-- Provided records follows --
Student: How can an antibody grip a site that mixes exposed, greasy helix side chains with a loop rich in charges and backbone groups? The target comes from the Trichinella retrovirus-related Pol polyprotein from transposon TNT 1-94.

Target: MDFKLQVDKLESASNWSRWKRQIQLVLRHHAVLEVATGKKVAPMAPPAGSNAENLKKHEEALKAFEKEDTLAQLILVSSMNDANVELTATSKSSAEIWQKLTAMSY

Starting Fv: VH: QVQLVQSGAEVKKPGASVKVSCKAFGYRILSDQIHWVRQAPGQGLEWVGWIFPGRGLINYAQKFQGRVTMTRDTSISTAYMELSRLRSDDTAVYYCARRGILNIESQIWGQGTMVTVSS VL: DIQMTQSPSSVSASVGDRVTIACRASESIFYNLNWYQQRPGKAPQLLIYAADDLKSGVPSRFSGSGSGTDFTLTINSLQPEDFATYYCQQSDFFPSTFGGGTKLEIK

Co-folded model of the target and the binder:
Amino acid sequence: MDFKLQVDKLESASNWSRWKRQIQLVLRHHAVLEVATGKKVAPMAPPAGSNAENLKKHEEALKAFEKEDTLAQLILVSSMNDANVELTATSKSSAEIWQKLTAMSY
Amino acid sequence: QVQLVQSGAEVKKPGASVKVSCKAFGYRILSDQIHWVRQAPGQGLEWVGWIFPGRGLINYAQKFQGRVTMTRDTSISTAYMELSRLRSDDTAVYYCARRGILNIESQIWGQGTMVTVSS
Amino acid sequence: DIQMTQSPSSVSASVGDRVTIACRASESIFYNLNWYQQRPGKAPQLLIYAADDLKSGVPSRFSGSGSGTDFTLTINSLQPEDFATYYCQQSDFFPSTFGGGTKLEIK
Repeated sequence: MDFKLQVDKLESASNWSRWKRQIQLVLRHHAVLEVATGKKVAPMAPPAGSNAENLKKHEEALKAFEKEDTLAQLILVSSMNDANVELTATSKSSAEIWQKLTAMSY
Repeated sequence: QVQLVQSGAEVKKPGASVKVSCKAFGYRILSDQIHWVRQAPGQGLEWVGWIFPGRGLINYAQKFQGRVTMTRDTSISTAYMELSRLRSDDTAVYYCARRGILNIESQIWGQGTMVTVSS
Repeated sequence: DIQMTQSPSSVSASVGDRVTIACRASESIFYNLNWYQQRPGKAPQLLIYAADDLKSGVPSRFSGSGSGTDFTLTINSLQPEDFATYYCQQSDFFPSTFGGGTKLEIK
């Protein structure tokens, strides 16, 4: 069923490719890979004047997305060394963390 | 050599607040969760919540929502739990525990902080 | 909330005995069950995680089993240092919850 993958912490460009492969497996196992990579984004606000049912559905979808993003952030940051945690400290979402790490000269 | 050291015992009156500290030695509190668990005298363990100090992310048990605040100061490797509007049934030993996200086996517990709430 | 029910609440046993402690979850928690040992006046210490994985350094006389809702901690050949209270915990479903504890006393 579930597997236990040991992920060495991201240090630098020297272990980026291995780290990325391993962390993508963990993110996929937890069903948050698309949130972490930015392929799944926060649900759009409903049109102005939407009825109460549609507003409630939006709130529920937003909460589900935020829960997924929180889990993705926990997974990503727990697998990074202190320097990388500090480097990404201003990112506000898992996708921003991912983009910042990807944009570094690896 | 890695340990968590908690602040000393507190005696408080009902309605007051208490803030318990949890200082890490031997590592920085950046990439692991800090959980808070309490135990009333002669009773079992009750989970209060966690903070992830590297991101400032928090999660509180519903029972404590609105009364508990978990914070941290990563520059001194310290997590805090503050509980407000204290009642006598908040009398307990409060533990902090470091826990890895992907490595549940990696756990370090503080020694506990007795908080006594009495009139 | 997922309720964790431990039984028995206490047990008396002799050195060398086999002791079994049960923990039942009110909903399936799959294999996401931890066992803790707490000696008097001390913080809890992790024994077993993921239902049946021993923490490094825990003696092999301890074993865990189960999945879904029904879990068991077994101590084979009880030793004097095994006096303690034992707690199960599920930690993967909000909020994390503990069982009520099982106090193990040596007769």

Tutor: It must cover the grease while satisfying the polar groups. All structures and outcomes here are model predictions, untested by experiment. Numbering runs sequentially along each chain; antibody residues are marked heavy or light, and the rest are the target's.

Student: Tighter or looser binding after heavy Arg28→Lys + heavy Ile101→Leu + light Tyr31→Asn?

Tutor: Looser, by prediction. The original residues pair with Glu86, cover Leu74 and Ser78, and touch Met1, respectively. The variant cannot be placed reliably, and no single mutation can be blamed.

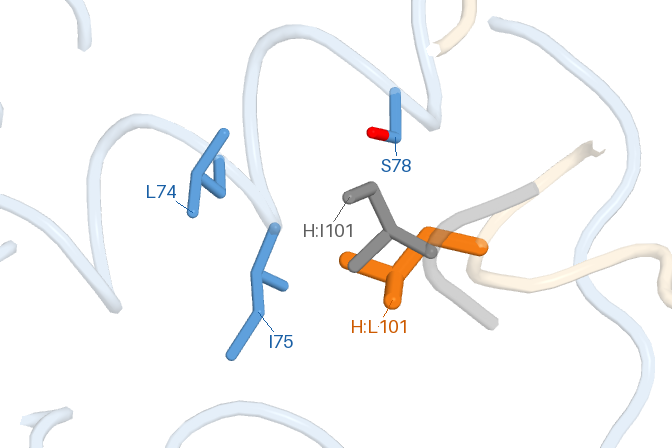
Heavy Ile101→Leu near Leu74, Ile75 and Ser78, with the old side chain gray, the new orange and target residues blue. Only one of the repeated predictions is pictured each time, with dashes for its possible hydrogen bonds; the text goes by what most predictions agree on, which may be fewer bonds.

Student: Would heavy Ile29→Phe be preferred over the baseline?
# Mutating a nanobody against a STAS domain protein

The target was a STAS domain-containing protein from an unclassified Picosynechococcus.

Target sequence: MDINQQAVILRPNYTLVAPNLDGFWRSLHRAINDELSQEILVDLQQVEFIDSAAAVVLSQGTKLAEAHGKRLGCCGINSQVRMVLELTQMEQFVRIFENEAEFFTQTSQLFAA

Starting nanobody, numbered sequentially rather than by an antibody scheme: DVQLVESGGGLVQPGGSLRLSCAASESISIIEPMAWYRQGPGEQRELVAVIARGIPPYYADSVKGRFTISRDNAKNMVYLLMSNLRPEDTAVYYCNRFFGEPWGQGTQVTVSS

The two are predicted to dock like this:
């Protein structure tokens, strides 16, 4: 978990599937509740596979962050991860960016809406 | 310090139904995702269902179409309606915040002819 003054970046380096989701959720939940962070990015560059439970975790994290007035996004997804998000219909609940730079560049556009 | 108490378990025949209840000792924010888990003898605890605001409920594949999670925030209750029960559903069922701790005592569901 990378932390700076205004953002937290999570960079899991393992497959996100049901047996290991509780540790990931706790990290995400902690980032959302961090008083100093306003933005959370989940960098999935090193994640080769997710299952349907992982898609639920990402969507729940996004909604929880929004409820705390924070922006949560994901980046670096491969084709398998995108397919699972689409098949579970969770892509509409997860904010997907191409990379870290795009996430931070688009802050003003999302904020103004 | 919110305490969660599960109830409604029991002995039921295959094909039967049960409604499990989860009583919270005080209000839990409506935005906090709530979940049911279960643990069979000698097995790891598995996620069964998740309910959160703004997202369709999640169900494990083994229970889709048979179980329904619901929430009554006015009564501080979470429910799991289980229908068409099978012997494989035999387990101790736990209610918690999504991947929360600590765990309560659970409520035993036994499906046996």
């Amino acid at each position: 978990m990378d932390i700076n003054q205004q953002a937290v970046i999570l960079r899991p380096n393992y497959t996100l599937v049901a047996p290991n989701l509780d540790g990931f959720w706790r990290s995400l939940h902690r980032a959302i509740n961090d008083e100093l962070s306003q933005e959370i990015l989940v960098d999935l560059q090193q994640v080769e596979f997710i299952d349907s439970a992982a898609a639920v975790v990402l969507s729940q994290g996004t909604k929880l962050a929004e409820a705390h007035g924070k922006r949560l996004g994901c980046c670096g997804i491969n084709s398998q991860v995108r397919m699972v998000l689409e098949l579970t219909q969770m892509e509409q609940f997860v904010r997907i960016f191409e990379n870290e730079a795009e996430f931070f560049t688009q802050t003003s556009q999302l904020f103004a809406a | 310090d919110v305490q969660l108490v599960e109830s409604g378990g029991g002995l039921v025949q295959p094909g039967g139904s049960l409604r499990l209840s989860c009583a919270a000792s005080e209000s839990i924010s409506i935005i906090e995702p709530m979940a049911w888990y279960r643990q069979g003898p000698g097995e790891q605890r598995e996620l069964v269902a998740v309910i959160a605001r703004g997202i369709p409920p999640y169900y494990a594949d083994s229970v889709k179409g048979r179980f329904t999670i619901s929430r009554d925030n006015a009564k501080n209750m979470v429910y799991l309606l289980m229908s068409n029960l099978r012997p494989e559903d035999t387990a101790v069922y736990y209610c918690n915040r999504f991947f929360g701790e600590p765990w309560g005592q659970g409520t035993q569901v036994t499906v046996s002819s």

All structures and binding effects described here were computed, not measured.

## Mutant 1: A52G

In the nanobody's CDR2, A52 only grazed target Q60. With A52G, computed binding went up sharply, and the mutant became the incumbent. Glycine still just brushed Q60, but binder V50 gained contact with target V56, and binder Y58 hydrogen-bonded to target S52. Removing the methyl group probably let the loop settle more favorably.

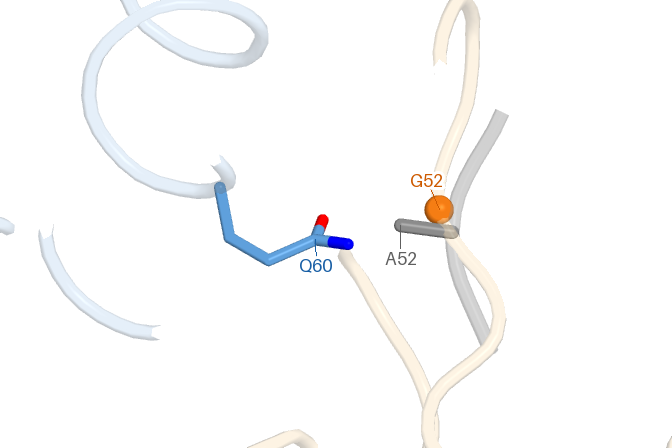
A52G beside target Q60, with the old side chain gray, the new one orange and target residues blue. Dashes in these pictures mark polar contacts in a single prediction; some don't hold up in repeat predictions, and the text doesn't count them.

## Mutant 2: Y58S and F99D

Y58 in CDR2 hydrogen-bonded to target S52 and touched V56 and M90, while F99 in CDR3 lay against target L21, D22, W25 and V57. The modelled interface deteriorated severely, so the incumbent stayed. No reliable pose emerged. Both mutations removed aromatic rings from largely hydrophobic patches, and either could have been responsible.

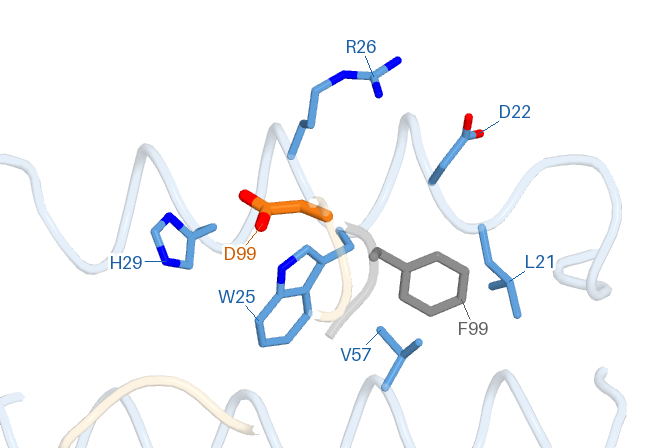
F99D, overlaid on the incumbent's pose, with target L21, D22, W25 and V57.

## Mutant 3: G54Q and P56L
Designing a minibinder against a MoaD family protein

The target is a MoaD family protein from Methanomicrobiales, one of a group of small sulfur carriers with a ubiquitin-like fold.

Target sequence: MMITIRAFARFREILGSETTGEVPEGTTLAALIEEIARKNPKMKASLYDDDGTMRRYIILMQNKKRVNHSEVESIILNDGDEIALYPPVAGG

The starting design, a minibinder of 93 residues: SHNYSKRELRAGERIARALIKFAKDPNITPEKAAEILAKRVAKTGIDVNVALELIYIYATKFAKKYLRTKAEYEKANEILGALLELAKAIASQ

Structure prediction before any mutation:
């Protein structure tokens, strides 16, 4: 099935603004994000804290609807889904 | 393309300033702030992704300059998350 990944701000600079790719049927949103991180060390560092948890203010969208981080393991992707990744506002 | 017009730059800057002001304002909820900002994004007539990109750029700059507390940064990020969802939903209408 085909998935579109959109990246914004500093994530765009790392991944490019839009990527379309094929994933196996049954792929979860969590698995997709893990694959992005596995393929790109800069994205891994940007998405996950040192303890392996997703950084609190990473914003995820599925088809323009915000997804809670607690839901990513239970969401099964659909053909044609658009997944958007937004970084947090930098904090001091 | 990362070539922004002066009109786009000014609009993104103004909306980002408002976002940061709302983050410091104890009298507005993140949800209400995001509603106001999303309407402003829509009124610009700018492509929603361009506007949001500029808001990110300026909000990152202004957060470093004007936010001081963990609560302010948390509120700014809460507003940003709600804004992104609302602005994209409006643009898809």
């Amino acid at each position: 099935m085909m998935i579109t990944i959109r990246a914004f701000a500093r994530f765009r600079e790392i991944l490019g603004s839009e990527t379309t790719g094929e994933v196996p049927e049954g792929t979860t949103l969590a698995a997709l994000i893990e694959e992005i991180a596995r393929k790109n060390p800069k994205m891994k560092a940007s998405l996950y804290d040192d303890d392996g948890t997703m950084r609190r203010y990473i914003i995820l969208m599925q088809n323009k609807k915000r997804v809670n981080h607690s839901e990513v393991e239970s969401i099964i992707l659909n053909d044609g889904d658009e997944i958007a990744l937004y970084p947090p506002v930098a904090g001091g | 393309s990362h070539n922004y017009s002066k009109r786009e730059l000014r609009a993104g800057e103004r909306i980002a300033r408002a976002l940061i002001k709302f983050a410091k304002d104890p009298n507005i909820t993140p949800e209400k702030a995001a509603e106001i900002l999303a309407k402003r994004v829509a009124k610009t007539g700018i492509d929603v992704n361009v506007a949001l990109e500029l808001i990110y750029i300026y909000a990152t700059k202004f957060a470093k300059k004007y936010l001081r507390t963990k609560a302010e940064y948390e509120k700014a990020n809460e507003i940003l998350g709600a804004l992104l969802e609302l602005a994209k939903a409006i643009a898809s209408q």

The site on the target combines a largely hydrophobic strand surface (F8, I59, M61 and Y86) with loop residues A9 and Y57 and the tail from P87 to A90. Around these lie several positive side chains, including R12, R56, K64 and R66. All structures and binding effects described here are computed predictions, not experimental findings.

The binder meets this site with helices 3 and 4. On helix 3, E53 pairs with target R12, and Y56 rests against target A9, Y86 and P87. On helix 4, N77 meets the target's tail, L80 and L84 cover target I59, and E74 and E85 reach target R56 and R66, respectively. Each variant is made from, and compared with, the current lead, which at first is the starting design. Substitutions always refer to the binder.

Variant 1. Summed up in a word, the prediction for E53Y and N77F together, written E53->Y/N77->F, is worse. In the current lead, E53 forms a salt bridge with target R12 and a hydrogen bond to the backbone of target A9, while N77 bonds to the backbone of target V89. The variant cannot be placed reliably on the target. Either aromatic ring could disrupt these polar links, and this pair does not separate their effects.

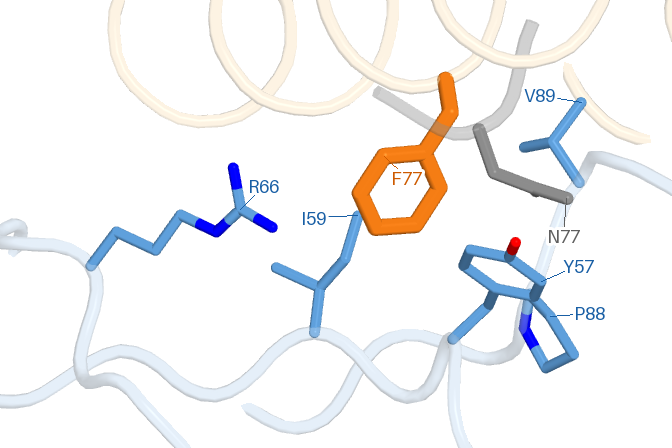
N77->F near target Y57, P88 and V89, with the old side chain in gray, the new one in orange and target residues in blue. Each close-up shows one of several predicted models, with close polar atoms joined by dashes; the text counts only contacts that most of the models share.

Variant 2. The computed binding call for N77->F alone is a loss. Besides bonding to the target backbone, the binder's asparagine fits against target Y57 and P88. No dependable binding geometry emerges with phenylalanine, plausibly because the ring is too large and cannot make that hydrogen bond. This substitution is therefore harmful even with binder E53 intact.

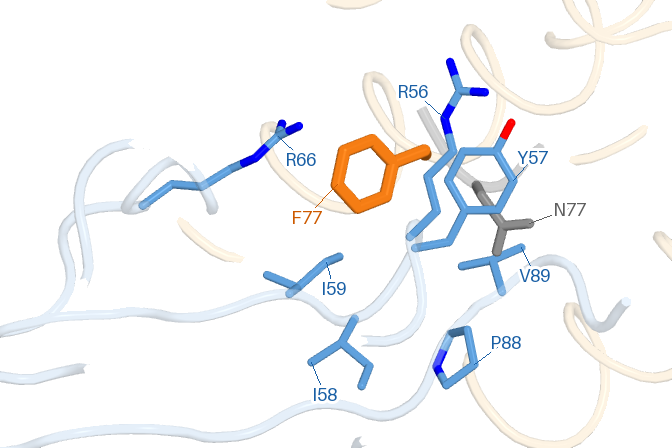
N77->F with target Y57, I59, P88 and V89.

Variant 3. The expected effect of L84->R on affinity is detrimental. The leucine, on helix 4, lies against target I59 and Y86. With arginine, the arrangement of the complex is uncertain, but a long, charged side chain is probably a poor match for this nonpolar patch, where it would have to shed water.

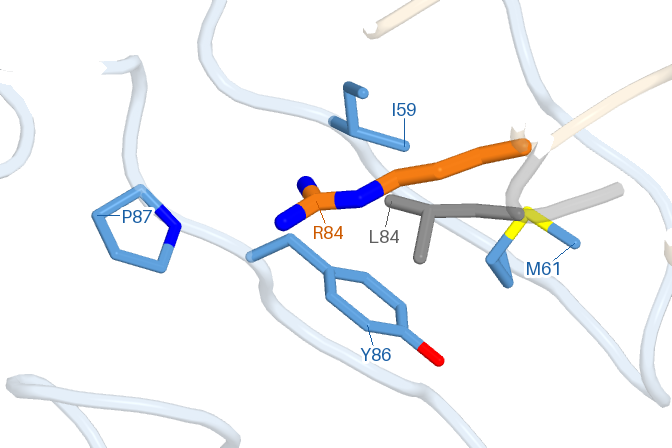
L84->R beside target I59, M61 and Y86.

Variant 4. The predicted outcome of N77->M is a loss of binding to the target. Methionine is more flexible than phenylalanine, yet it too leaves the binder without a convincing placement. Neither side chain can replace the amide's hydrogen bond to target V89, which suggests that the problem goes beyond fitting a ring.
-- Provided records concluded --
▶ **Your assignment**:
Each line containing the word "single" needs to be copied from the data above.

▶ **Reply to the task**:
Tutor: Looser, by prediction. The original residues pair with Glu86, cover Leu74 and Ser78, and touch Met1, respectively. The variant cannot be placed reliably, and no single mutation can be blamed.
A52G beside target Q60, with the old side chain gray, the new one orange and target residues blue. Dashes in these pictures mark polar contacts in a single prediction; some don't hold up in repeat predictions, and the text doesn't count them.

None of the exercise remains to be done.